Solving equilibrium problems using extended mathematical programming

Abstract: We introduce an extended mathematical programming framework for specifying equilibrium problems and their variational representations, such as generalized Nash equilibrium, multiple optimization problems with equilibrium constraints, and (quasi-) variational inequalities, and computing solutions of them from modeling languages. We define a new set of constructs with which users annotate variables and equations of the model to describe equilibrium and variational problems. Our constructs enable a natural translation of the model from one formulation to another more computationally tractable form without requiring the modeler to supply derivatives. In the context of many independent agents in the equilibrium, we facilitate expression of sophisticated structures such as shared constraints and additional constraints on their solutions. We define a new concept, shared variables, and demonstrate its uses for sparse reformulation, equilibrium problems with equilibrium constraints, mixed pricing behavior of agents, and so on. We give some equilibrium and variational examples from the literature and describe how to formulate them using our framework. Experimental results comparing performance of various complementarity formulations for shared variables are given. Our framework has been implemented and is available within GAMS/EMP.

• The paper introduces an EMP framework that naturally translates complex equilibrium formulations into MCPs for efficient computation.
• It outlines specific strategies like replication, switching, and substitution for managing shared variables and constraints.
• Practical implementations in oligopolistic market and general equilibrium models demonstrate the framework's potential to simplify complex economic models.

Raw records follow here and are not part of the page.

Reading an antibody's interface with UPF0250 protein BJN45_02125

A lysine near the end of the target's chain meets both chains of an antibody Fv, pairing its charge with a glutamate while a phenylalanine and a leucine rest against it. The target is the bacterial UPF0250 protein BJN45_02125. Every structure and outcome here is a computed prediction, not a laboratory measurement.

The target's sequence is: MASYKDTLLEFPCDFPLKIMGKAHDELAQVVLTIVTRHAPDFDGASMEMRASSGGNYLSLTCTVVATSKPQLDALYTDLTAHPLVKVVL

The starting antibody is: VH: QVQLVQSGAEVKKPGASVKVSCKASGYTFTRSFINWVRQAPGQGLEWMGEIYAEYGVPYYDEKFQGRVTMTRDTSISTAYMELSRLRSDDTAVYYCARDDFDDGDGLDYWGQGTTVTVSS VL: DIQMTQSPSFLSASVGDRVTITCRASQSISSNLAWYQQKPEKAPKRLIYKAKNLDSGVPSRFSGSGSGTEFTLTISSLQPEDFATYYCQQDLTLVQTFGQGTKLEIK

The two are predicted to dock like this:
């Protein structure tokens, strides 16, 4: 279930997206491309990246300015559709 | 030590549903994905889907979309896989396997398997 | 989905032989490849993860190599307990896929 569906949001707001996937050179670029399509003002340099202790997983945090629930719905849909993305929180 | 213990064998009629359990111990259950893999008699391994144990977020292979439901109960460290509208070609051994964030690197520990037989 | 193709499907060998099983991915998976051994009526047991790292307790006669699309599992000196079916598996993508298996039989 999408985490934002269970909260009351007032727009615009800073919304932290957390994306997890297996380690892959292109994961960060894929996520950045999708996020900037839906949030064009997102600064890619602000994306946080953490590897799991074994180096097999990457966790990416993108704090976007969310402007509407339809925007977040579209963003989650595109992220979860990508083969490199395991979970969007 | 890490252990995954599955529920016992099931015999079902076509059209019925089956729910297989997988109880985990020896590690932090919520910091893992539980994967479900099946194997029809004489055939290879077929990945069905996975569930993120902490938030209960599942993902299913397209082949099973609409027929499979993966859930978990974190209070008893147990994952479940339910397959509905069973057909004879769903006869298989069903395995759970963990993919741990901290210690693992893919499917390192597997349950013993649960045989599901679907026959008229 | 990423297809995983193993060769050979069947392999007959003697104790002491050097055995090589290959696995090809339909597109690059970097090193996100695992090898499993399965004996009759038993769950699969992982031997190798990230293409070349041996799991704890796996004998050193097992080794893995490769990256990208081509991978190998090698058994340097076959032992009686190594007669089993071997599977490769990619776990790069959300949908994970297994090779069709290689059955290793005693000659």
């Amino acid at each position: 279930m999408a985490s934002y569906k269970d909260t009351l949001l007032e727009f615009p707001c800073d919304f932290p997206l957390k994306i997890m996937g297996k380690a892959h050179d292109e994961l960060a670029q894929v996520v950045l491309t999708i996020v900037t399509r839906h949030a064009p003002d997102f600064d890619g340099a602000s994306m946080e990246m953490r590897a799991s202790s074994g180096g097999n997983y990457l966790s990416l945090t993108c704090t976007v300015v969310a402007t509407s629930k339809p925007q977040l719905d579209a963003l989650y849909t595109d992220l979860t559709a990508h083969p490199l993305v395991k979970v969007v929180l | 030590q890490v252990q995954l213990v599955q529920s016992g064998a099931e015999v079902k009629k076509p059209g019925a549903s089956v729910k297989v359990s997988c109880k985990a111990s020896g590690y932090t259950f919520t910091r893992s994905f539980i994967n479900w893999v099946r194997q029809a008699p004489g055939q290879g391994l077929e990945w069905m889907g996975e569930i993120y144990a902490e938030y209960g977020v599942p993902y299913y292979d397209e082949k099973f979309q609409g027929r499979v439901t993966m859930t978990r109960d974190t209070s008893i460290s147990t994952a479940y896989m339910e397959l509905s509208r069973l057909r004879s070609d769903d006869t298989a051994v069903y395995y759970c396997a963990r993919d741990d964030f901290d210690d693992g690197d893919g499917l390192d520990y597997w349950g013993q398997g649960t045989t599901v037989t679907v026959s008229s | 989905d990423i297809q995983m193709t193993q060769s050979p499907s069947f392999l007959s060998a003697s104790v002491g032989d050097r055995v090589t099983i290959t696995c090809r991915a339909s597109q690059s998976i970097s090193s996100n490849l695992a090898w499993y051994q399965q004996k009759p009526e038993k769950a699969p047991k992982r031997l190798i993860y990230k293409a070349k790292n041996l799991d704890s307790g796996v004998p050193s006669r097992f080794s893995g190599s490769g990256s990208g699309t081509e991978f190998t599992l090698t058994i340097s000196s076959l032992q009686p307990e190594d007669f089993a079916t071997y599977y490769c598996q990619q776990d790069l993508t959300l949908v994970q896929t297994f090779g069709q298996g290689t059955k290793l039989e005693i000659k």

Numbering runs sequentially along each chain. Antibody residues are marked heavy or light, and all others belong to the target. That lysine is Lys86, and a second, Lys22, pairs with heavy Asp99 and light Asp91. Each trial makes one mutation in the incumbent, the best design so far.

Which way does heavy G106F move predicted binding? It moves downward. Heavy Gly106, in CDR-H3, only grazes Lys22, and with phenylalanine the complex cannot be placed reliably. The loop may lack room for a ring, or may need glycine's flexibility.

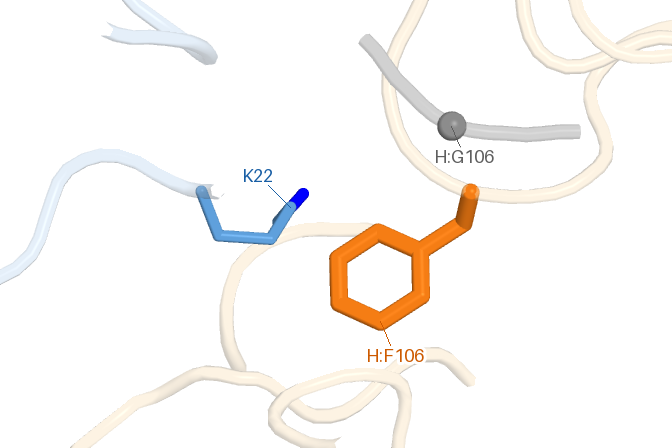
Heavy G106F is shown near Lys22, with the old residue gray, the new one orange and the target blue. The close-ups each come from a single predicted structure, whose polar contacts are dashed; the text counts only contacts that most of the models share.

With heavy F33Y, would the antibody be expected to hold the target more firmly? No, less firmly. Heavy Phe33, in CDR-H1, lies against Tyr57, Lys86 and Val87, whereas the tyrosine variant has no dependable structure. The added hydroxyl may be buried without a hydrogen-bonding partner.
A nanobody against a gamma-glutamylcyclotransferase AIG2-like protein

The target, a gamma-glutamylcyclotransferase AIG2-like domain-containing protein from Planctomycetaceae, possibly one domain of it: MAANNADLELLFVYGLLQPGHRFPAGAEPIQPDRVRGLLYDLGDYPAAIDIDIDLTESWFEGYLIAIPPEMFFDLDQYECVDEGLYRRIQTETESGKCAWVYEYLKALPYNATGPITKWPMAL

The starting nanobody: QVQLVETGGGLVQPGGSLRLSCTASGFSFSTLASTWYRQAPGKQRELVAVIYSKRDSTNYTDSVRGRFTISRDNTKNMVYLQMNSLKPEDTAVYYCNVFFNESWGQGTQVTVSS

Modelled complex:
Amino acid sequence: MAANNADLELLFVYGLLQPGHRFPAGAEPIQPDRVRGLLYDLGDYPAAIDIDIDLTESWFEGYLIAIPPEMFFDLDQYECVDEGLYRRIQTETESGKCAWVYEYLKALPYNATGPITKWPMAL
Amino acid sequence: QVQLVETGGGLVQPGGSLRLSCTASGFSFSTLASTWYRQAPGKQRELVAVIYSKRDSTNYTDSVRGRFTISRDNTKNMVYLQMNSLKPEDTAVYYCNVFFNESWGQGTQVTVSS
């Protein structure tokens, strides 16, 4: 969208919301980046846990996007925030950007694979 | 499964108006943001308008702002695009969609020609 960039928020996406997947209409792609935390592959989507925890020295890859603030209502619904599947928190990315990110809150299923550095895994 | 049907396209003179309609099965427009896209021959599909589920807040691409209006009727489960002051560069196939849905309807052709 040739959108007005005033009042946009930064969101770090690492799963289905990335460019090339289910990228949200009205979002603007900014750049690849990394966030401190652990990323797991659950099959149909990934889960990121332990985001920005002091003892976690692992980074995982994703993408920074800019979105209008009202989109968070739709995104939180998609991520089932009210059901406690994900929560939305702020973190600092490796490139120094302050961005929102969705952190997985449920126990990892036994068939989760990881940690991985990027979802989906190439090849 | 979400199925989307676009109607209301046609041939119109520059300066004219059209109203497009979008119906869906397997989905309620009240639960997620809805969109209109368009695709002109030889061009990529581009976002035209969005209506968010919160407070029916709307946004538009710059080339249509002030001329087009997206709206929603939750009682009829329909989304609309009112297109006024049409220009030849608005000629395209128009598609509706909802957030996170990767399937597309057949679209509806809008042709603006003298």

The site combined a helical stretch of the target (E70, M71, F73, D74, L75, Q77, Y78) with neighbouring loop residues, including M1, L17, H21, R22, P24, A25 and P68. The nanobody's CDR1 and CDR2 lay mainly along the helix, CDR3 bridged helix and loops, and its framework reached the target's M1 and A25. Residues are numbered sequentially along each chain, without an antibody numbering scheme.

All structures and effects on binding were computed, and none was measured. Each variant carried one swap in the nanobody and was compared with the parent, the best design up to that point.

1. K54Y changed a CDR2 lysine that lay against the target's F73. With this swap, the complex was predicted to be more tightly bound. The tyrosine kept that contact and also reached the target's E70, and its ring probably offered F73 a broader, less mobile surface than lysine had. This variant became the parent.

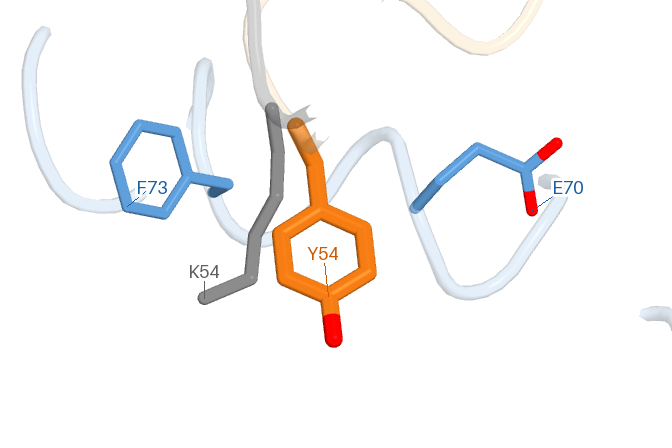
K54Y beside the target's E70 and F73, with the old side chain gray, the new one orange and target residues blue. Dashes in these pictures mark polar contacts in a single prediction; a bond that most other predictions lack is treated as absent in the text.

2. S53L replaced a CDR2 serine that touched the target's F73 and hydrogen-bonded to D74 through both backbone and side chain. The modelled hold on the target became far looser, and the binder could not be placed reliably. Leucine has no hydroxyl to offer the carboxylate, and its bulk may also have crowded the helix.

Extended Mathematical Programming for Equilibrium Problems

In "Solving equilibrium problems using extended mathematical programming", the authors introduce a robust framework that extends traditional mathematical programming to effectively tackle equilibrium problems and their variational representations. This framework is designed to handle a variety of complex equilibrium model formulations, including but not limited to generalized Nash equilibrium problems (GNEPs), multiple optimization problems with equilibrium constraints (MOPECs), and quasi-variational inequalities (QVIs). The implementation is facilitated through modeling languages such as AMPL, GAMS, and Julia.

Framework Overview

The extended mathematical programming (EMP) framework provides a systematic approach to specify equilibrium and variational problems and compute their solutions efficiently. It introduces constructs that allow modelers to annotate variables and equations, facilitating the natural translation of models to computationally tractable forms without requiring manual derivative calculations. This is particularly beneficial in handling sophisticated model structures such as shared constraints and shared variables.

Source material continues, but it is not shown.